Aprovado projeto que consolida extinção de unidade de rede da Farmácia Popular do Brasil

por Luís Francisco Caselani última modificação 21/11/2018 17h44
21/11/2018 – A Câmara de Novo Hamburgo aprovou, por sete votos a três, nesta segunda-feira21 de novembro, projeto de lei do Executivo que autoriza a extinção de unidade de rede do programa Farmácia Popular do Brasil no Município. Implantada a partir de convênio celebrado com a Fundação Oswaldo Cruz em 2008, a iniciativa era mantida por meio de recursos advindos do Fundo Nacional de Saúde. Em março, entretanto, o Ministério da Saúde encaminhou ofício comunicando o fim dos repasses financeiros, o que forçou o fechamento da unidade quatro meses depois. Votaram contra os vereadores Enio Brizola (PT), Enfermeiro Vilmar (PDT) e Professor Issur Koch (PP). Cristiano Coller (Rede) e Patricia Beck (PP) estavam em representação. Vereador Inspetor Luz (MDB) estava licenciado.
Aprovado projeto que consolida extinção de unidade de rede da Farmácia Popular do Brasil

Jaime Freitas/CMNH

Enio Brizola (PT) disse que é um dos programas mais importantes para a comunidade. “É um voto de protesto, mesmo entendendo que a extinção não tenha sido efetuada pelo Município, mas pelo Governo Federal”, disse. 

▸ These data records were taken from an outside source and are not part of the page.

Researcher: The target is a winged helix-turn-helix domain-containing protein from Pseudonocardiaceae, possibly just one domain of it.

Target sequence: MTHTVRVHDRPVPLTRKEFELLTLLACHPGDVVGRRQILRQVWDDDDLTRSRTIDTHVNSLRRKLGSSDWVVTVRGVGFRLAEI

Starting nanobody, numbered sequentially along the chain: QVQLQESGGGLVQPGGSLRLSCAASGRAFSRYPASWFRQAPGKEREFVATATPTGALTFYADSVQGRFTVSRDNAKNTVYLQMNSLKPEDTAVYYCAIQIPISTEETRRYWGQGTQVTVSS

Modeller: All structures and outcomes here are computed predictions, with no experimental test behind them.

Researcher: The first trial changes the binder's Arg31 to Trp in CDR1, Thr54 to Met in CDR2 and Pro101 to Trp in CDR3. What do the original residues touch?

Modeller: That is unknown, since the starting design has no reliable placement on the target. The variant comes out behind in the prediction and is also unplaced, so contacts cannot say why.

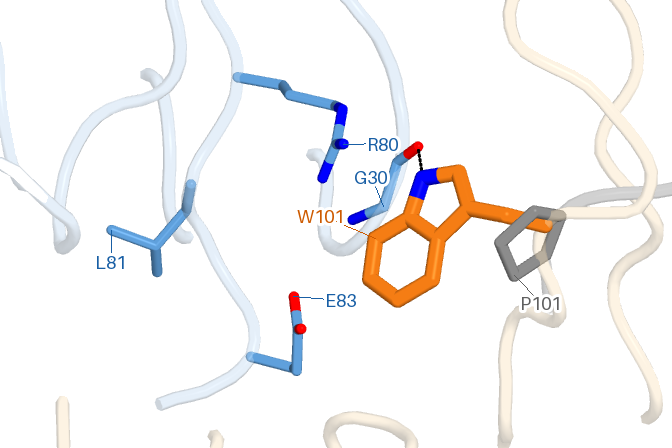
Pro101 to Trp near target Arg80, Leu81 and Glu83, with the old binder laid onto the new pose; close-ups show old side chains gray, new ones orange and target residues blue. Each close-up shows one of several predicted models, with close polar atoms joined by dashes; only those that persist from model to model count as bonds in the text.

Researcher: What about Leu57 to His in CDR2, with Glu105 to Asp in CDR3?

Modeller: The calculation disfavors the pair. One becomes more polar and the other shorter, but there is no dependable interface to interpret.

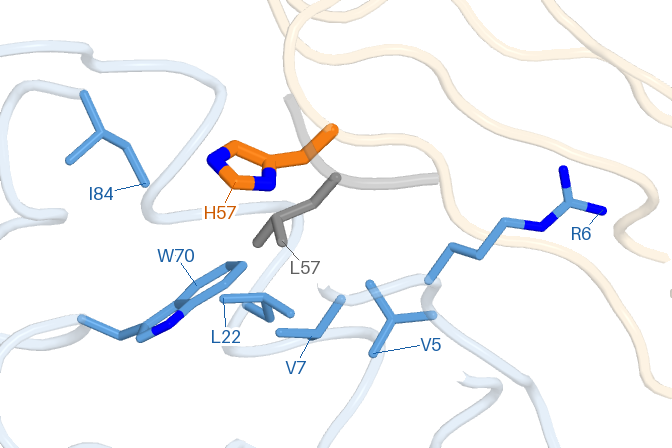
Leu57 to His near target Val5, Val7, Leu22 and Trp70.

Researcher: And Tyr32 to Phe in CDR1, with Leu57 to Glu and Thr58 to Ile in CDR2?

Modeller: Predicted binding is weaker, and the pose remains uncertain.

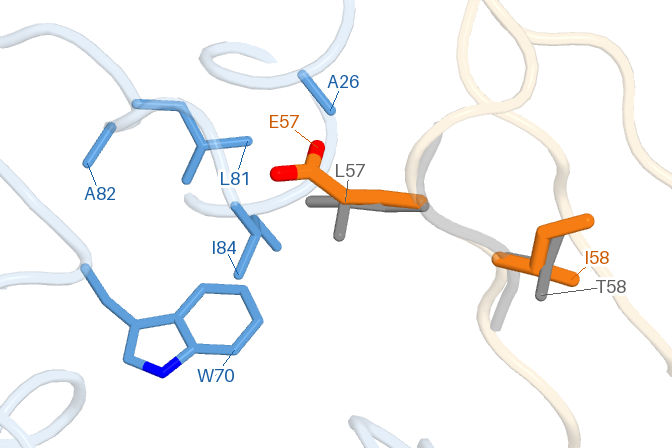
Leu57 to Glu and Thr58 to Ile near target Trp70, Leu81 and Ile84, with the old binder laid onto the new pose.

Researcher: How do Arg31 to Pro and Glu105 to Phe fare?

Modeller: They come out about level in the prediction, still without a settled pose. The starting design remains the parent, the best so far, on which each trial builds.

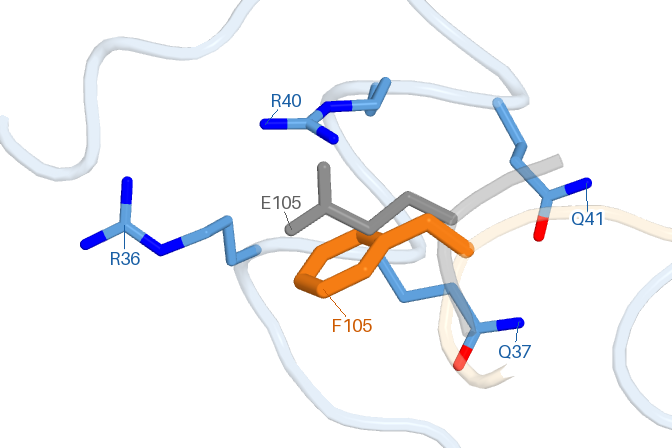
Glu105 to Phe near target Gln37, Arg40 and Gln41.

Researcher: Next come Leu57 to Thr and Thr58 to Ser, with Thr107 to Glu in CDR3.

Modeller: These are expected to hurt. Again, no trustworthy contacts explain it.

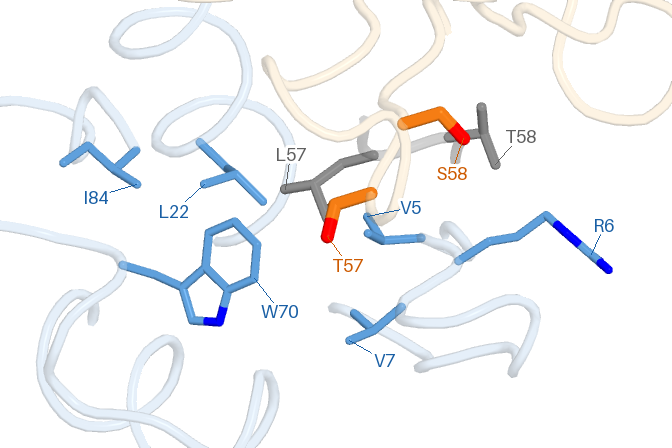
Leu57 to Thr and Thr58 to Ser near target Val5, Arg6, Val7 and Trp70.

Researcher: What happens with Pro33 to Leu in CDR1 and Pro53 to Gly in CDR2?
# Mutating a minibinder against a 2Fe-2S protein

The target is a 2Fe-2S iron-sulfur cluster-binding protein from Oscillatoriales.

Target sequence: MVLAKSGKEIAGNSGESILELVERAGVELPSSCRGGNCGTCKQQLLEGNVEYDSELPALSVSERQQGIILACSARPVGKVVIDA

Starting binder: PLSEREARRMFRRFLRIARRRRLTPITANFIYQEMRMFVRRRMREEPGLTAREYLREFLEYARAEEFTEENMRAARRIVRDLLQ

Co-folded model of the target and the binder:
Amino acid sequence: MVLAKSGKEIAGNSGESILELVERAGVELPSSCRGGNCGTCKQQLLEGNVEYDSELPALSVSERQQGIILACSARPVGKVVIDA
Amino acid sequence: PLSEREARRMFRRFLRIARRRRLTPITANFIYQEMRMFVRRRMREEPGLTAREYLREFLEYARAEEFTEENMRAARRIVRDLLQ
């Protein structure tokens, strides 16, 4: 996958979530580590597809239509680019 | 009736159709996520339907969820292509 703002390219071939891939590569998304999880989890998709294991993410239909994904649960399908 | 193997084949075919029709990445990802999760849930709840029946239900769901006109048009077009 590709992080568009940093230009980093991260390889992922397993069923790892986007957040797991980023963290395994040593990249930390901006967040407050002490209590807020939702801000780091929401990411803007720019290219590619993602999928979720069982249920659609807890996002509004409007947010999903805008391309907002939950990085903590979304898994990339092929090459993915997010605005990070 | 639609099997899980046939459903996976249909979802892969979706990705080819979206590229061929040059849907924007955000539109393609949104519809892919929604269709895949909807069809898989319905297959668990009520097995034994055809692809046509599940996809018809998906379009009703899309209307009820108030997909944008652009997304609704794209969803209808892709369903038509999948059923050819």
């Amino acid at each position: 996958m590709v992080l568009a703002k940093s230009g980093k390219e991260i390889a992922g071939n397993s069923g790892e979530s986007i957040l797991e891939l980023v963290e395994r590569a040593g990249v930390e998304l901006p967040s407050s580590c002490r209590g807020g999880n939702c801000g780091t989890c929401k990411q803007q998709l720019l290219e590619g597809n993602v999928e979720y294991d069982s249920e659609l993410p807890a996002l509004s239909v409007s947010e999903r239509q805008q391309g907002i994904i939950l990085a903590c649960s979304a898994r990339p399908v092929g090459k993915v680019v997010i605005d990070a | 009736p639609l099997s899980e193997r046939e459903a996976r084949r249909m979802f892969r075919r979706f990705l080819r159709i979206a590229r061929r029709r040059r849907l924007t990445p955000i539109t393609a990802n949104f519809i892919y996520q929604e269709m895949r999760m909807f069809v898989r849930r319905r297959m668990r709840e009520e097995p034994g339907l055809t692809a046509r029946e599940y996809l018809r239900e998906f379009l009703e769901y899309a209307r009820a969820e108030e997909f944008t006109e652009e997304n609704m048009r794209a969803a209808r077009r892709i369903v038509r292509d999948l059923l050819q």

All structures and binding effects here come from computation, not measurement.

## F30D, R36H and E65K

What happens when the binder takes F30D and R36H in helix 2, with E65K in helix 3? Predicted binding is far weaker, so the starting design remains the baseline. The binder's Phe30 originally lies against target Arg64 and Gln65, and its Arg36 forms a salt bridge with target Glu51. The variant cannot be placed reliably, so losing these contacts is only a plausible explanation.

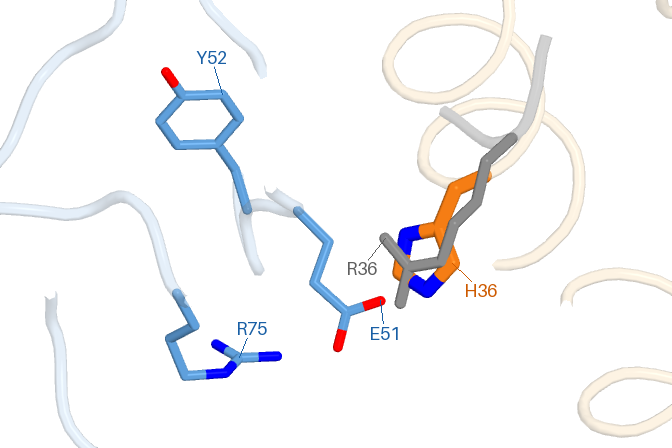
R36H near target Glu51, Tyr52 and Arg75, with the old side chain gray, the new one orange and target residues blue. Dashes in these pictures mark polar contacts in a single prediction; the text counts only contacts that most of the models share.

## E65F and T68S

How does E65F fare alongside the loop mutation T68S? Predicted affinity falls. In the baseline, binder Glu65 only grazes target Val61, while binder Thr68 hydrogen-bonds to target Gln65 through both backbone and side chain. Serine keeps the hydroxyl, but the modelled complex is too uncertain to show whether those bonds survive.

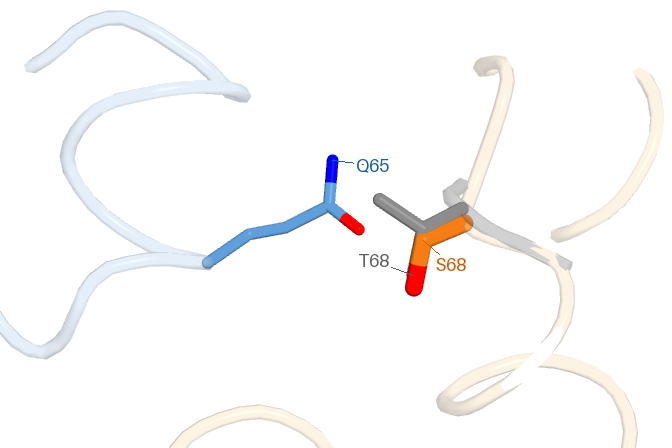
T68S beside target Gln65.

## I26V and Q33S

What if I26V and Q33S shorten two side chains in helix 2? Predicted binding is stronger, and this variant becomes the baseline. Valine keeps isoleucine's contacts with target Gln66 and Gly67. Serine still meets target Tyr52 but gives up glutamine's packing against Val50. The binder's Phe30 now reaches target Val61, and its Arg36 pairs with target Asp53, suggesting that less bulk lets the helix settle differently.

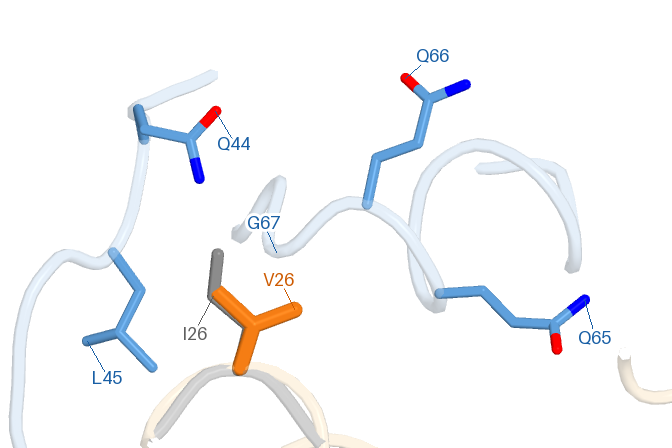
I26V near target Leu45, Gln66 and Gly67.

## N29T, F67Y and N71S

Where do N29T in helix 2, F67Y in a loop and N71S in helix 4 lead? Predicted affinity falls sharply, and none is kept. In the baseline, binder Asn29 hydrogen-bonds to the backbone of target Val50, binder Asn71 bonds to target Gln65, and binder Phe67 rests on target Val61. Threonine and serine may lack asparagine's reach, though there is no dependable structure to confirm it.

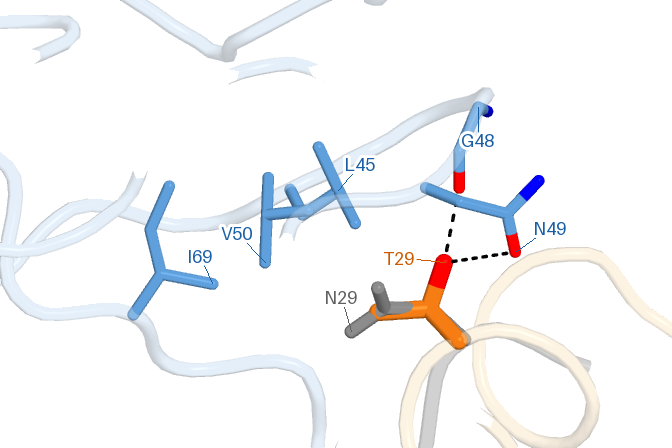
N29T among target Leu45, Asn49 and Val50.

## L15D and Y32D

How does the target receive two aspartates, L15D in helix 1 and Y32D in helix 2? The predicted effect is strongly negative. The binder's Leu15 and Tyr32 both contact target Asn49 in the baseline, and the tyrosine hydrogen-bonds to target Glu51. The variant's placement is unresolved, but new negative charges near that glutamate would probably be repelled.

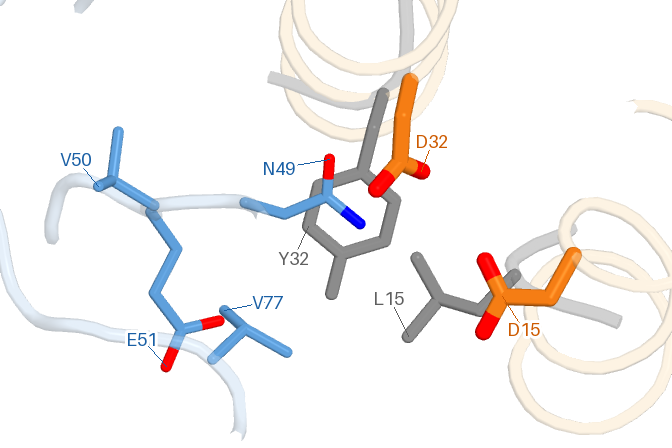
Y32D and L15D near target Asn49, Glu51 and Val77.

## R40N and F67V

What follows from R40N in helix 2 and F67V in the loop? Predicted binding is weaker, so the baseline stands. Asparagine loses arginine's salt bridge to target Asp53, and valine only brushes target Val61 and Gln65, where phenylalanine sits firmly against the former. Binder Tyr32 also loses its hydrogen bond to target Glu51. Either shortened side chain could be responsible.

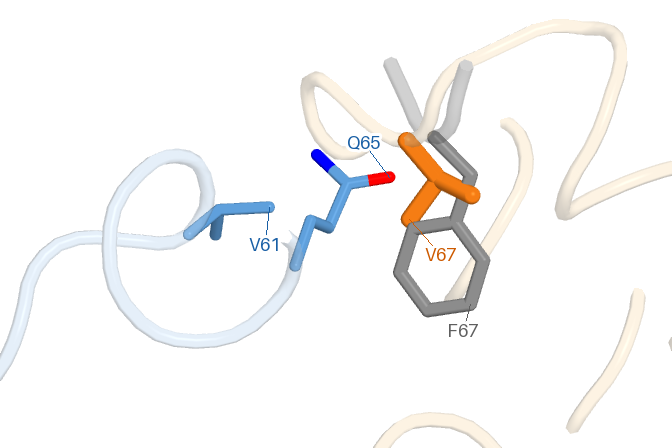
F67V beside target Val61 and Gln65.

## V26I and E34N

Raul Cassel (MDB) ressaltou que é um gasto desnecessário para o Município manter uma sede da Farmácia Popular em Novo Hamburgo, com todos os gastos inerentes, sendo que a maior parte das grandes redes estão conveniadas com a Rede Farmácia Popular do Brasil e disponibilizam os medicamentos a preços mais baixos. “Em nada perde a população”, destacou Cassel. Gerson Peteffi (MDB) disse que pensa exatamente como o colega emedebista. 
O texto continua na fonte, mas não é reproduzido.